Tepco appears to have adjusted its post-disaster mantra, at least in public. Last year its priority was to stabilise the reactors and prove the plant’s destiny was back in the hands of its operator. The utility has since shifted its focus to the tens of thousands of relocated residents.

“I would like to apologise for the trouble we have caused local people,” Takahashi says, unprompted. “We’re doing our best to make it possible for evacuees to return home as soon as possible, but we have to put their safety first.”

But no one can say when, or if, the stirrings of civic life will be seen in the deserted communities around Fukushima Daiichi.

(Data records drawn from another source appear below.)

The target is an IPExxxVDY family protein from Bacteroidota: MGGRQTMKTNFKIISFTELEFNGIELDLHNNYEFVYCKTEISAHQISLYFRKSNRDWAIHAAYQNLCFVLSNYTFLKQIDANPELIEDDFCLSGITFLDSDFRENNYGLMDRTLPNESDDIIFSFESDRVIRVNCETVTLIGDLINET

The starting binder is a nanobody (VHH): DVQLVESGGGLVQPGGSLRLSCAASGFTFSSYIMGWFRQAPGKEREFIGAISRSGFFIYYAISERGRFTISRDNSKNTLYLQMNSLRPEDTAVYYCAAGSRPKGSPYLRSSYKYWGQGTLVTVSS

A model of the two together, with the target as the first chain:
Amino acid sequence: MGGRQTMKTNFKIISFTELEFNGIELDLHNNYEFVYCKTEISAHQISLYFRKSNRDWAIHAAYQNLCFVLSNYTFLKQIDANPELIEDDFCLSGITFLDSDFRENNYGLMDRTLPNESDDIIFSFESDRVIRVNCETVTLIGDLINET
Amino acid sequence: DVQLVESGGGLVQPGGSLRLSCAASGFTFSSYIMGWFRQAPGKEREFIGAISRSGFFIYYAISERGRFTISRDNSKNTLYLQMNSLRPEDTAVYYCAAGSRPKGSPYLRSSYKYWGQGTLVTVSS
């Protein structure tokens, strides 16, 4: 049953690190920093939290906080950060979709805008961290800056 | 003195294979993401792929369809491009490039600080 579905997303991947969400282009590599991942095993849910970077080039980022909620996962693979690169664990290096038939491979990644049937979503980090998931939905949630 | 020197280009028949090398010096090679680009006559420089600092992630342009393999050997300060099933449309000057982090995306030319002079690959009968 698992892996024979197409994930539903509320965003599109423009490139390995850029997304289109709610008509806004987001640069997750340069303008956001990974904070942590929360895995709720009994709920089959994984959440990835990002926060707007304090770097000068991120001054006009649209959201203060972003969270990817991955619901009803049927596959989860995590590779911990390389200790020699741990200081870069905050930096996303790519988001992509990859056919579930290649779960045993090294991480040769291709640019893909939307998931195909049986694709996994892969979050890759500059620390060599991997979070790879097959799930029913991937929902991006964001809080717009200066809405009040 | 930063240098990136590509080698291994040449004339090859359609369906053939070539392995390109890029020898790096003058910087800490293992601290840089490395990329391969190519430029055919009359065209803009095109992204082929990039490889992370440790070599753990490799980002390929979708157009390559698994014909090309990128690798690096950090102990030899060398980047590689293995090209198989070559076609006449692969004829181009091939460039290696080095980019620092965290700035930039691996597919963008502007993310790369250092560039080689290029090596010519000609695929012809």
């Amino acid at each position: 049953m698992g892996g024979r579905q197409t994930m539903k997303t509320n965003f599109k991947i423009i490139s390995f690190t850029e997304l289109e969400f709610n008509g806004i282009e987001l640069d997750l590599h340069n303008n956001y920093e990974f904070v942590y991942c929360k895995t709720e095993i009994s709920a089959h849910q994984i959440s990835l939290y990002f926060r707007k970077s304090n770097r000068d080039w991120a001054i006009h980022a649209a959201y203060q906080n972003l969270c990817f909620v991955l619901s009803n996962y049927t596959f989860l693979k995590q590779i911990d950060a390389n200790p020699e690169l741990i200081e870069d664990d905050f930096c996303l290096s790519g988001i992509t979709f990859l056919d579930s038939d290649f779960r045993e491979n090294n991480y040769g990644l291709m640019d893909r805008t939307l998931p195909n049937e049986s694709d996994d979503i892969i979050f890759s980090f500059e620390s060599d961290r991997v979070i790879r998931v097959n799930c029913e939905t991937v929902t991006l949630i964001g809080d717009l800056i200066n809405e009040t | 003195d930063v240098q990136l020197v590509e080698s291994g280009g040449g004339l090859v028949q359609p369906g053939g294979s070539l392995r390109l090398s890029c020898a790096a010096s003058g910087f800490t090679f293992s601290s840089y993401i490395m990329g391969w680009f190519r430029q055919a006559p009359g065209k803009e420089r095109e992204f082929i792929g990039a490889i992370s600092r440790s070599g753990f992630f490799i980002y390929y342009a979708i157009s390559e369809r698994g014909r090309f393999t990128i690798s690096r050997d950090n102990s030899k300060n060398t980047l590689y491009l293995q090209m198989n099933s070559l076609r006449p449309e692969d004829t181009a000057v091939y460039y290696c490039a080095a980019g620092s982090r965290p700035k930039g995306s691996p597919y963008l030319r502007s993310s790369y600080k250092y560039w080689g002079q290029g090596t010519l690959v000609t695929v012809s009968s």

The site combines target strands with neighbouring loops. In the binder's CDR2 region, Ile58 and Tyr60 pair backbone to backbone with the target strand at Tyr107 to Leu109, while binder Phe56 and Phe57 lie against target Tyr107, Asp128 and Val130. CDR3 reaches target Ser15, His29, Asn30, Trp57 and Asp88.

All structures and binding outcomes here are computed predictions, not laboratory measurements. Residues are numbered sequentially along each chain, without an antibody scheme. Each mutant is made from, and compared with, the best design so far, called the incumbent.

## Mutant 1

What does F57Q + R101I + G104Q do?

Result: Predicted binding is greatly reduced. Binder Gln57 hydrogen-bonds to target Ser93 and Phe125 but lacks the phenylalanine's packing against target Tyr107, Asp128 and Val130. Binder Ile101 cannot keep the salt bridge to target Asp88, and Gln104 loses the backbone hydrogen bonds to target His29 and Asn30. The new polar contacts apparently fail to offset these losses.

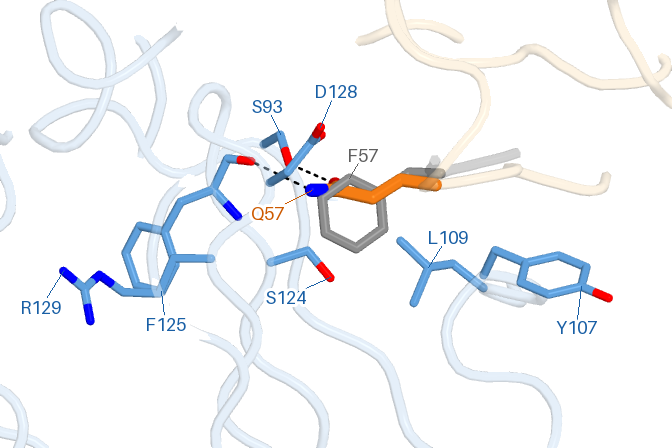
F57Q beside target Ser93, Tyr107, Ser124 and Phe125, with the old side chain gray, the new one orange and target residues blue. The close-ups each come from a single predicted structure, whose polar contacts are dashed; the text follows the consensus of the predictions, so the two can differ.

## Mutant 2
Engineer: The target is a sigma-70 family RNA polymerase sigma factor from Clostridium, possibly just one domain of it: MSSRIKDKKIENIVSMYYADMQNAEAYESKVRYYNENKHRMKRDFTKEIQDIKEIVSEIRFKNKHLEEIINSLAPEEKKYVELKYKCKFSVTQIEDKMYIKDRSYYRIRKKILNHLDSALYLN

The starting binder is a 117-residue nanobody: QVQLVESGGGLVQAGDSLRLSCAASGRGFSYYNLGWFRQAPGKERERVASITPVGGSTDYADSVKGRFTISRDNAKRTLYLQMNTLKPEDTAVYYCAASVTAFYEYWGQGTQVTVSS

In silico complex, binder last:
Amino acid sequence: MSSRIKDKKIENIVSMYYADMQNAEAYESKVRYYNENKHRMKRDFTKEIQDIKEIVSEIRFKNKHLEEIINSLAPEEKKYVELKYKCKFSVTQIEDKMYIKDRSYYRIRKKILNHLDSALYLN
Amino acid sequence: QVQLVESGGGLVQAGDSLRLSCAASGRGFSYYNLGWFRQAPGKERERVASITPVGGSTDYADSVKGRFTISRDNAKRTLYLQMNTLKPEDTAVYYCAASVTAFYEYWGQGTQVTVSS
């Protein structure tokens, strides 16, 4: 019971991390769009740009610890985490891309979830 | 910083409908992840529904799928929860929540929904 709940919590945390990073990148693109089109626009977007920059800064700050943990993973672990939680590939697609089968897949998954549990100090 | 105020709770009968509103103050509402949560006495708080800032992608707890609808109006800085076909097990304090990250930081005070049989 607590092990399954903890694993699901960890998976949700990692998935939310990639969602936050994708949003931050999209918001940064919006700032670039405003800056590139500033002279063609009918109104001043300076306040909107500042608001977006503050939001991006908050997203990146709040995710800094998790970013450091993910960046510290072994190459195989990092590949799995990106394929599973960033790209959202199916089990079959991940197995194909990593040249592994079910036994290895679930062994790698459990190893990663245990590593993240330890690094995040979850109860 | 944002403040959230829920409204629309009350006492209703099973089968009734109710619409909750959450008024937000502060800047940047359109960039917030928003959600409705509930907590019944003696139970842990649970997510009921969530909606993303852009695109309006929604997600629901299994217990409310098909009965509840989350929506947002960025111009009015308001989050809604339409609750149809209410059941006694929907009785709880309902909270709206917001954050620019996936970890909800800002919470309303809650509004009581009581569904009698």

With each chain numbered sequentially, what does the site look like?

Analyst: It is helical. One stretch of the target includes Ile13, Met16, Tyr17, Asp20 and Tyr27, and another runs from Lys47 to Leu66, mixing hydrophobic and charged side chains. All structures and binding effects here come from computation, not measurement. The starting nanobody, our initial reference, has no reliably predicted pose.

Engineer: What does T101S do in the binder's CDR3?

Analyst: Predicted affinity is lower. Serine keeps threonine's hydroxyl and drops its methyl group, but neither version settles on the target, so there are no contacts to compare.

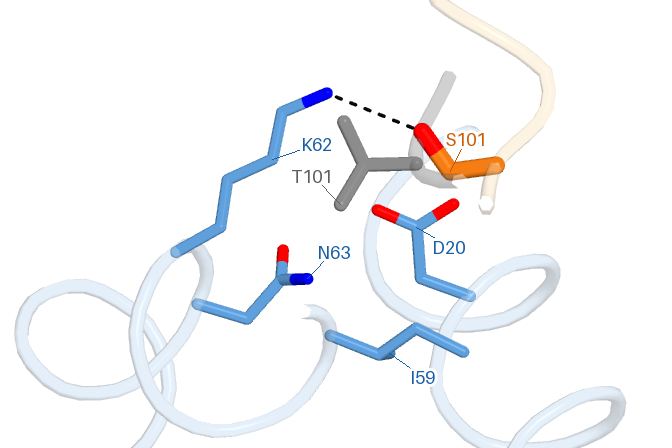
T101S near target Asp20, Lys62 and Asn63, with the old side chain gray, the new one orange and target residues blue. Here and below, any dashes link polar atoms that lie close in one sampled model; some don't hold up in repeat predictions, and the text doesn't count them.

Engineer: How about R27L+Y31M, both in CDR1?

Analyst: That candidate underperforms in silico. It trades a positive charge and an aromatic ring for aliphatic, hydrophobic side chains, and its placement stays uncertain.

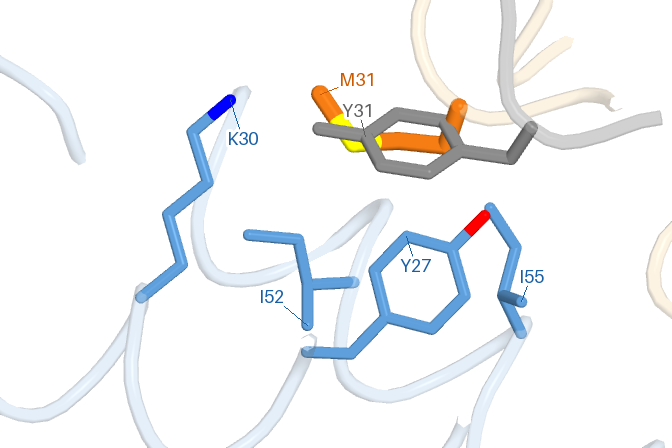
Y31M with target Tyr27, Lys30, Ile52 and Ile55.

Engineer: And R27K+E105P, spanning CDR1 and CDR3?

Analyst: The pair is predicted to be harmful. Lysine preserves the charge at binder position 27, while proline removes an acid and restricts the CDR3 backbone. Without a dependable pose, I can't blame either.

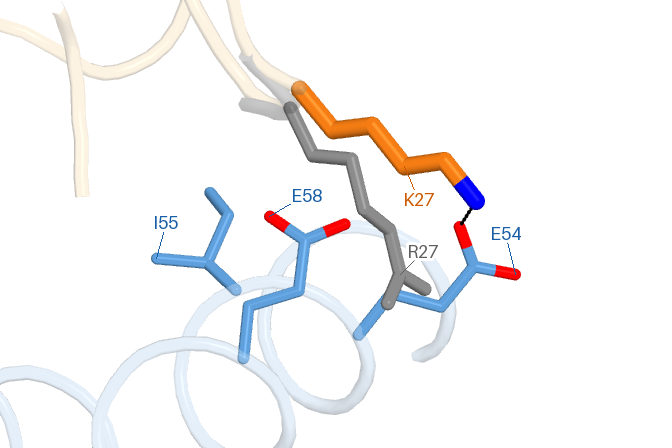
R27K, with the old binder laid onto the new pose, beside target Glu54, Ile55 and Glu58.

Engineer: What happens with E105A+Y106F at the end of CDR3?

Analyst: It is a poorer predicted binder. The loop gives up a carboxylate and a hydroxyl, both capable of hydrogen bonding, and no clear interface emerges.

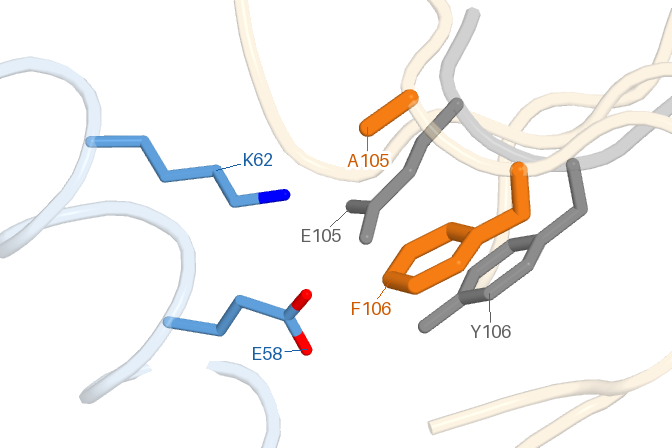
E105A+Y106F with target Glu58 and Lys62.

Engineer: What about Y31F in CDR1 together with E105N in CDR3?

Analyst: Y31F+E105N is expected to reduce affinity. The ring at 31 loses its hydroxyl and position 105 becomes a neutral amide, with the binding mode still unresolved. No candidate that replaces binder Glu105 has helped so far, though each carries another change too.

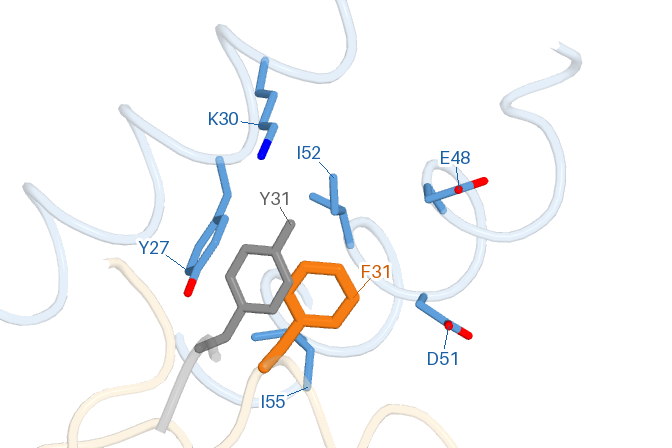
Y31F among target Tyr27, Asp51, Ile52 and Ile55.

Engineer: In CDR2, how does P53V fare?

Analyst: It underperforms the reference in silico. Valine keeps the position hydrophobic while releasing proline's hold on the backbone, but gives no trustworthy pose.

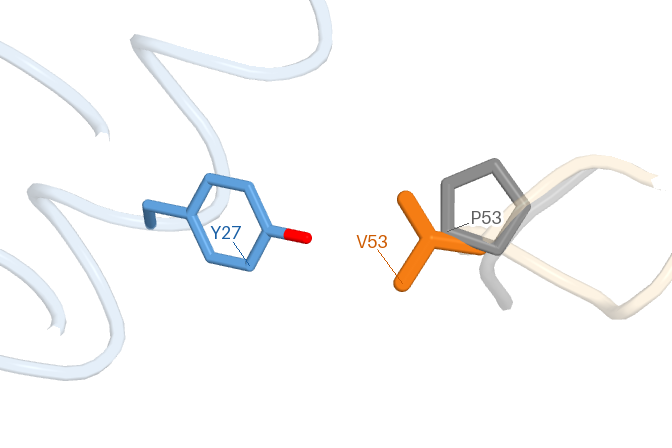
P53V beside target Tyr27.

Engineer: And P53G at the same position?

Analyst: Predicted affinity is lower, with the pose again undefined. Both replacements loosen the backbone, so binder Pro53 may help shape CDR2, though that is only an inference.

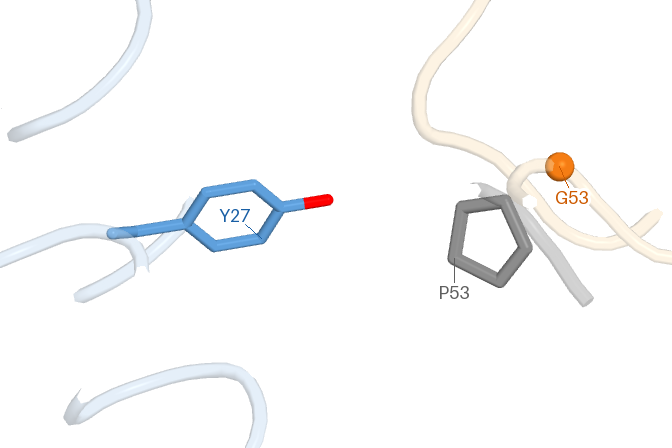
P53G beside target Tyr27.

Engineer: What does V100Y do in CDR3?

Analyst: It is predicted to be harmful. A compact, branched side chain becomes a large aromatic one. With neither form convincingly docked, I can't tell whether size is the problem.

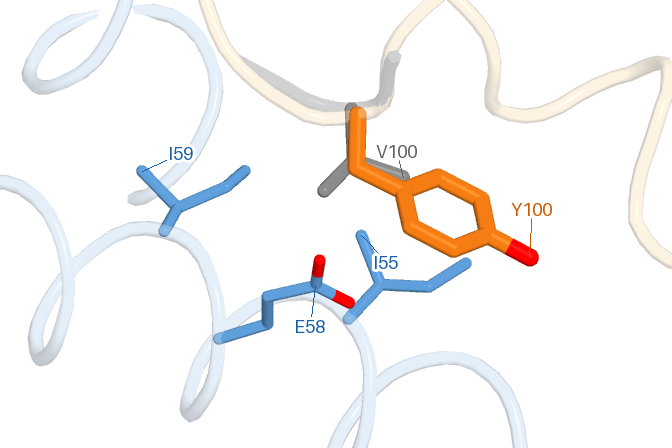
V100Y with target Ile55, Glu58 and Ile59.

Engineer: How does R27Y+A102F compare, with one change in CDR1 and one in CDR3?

And amid the opprobrium directed at Tepco’s corporate culture, it is easy to forget the victims include men, and a small number of women, who are witnessing the recovery effort from the inside.

Saori Kanesaki, who once guided visitors around Fukushima Daiichi, is one of 16,000 residents of Tomioka who were driven from their homes last March. “Before the accident it was my job to tell visitors that nuclear power was safe,” says Kanesaki, who now works at the plant for a Tepco affiliate.

“But given the situation, if I were to tell them that now ... I would be lying.”